Posted tagged ‘Longest Day’

“Every man’s memory is his private literature.”

June 6, 2011

Yesterday all was well and today looks like a great day. The sun is so bright it’s almost blinding. I have an errands, but I’m putting them off until later so I can loll on the deck with a cold drink and my newest book, The Jefferson Key. My irrigation guy came by this morning and turned on the lawn system and my outside shower. My landscaper, who lives next door, was with him, and I asked him to have a few things done in my yard. The last of my flowers are waiting for planting, weeds in the front need to go to their heavenly rewards and the backyard has to be weed-whacked. Tomorrow, he said.

Today is D-Day. My mother once had a D-Day party and put up maps of the landing sites, played WWII music and had The Longest Day playing on the VCR. My dad used to tell us about when he was in the hospital in England during the invasion, and the wounded never seemed to stop coming. They told him our troops were getting slaughtered by heavy resistance. Most of the soldiers were pessimistic about our chances to defeat Germany. That, of course, was at the beginning. We visited a few sites on one of our trips to Europe. The Ardennes was the spookiest with its ground fog and its silence.

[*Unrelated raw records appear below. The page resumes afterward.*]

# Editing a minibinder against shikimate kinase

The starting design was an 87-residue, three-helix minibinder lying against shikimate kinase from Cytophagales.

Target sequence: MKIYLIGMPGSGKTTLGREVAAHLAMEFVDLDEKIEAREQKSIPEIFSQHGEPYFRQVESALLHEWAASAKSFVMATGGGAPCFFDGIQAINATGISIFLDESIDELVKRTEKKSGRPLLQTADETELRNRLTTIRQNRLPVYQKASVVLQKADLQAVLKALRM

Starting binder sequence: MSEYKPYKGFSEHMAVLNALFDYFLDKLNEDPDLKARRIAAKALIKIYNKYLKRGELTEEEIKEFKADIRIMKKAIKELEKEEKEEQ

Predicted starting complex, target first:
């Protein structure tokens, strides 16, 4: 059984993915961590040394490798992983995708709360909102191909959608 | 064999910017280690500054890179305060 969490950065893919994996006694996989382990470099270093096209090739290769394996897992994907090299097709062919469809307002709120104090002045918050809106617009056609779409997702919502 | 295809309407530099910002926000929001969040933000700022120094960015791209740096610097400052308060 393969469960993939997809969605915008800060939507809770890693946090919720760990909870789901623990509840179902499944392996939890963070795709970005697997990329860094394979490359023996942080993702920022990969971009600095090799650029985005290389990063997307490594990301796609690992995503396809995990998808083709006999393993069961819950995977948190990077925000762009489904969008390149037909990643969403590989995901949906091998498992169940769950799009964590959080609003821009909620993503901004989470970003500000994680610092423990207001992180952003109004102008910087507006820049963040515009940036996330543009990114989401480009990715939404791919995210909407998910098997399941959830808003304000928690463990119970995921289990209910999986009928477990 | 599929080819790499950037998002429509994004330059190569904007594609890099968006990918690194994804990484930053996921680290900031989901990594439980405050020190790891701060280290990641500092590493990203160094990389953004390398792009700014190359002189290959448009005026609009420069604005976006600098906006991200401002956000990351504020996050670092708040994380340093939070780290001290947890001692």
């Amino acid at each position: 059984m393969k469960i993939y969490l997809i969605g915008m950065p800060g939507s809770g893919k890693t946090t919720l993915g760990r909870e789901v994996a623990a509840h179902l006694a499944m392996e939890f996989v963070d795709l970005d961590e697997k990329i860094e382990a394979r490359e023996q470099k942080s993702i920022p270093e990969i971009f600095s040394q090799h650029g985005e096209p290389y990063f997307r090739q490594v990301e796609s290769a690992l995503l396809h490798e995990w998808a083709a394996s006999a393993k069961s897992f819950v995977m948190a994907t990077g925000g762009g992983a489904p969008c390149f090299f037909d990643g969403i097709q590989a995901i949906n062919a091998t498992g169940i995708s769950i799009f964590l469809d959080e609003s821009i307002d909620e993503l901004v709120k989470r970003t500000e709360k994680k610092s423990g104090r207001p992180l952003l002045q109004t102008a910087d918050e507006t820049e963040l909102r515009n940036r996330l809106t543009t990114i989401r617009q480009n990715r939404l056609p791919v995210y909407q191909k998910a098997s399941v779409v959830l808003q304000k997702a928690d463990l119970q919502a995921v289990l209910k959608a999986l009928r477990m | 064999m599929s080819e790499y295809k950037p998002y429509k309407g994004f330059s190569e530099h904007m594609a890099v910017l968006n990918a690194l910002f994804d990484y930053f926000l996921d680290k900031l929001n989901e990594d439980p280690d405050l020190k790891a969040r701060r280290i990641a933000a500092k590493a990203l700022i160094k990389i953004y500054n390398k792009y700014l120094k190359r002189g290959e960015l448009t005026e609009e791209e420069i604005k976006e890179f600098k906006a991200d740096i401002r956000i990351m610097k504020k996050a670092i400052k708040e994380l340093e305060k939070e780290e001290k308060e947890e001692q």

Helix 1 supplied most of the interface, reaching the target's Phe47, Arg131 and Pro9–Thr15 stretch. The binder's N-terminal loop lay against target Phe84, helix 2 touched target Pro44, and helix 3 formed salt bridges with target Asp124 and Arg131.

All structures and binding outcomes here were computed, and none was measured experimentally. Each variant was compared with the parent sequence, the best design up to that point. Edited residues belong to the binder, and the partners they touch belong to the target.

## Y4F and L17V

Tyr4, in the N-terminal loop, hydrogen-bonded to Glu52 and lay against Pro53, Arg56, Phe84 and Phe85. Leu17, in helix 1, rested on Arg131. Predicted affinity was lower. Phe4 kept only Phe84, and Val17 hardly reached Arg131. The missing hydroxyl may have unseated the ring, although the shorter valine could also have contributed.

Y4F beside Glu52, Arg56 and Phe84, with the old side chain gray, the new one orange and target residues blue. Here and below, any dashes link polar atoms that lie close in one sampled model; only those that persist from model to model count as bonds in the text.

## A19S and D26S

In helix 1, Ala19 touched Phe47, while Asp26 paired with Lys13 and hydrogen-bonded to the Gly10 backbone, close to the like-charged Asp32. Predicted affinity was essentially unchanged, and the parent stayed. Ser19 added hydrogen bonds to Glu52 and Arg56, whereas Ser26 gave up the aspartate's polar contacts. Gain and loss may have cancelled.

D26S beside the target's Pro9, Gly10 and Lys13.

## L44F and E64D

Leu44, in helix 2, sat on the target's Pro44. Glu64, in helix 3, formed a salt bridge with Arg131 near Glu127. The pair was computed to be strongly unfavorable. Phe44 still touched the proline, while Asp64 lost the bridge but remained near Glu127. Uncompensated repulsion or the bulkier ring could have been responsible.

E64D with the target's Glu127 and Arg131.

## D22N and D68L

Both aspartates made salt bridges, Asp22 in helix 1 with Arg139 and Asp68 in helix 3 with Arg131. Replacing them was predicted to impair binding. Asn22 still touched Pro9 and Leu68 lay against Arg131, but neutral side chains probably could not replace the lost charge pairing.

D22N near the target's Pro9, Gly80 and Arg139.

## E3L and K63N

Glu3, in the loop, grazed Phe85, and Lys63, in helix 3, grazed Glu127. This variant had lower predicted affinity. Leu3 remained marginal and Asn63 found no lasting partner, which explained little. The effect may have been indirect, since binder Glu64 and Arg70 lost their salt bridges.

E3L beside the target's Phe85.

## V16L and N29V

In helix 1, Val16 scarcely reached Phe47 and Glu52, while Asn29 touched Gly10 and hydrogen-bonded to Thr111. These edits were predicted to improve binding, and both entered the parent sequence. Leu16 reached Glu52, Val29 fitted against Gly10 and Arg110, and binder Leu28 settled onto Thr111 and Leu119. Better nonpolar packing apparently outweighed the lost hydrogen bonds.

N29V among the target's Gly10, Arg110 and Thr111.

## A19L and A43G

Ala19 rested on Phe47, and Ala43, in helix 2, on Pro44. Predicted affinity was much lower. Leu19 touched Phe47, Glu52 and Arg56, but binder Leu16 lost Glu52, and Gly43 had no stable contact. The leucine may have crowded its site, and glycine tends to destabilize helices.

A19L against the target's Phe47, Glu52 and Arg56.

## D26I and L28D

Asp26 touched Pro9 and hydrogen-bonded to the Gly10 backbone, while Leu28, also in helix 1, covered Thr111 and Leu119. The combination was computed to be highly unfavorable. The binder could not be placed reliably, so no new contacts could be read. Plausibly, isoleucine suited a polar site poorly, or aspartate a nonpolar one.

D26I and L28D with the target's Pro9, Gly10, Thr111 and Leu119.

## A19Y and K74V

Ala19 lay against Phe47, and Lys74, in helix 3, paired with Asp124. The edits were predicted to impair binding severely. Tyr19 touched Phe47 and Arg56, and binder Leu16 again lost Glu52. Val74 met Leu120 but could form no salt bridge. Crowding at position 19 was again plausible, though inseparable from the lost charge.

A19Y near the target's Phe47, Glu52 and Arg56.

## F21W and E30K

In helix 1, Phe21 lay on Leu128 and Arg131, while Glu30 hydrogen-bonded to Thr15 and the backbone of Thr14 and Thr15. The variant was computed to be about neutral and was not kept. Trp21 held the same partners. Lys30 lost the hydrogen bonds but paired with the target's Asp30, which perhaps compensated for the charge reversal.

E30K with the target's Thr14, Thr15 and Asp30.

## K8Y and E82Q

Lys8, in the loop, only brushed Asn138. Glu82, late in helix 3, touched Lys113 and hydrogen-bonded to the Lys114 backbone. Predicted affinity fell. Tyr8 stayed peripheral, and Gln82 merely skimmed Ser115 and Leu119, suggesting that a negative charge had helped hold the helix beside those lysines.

In the woods were tank traps looking like dragon’s teeth. We passed signs for Malmedy, and my dad told us about the massacre of American prisoners of war by the “bloody Germans” as he called them. All the sites we saw and visited were new to my dad as well. He had been a sailor whose ship had been sunk by the Germans in the North Atlantic. We followed signs along the same route the Americans had taken as the army made its way inland; we visited WW II museums and stayed in Bastogne. It was a remarkable trip.

Memories of events grow dim and finally disappear over time. Each new generation loses something as the previous generations age and finally disappear. I grew up hearing all my mother’s favorite songs including her World War II favorites. I know all the words to them. My niece and nephews don’t know them, no reason why they should. The songs aren’t played any more. I remember all my dad’s World War II stories, and they have been passed down, but I suspect they’ll end with the generation behind me. They have no connections the way we did.

I am a child of the 50’s and 60’s, and I have so many memories of growing up then, memories of the things I did and what I believed. They are still vivid to me but only to me. Soon enough, they too will fade and finally disappear, and the next generation will fill the void with their own memories.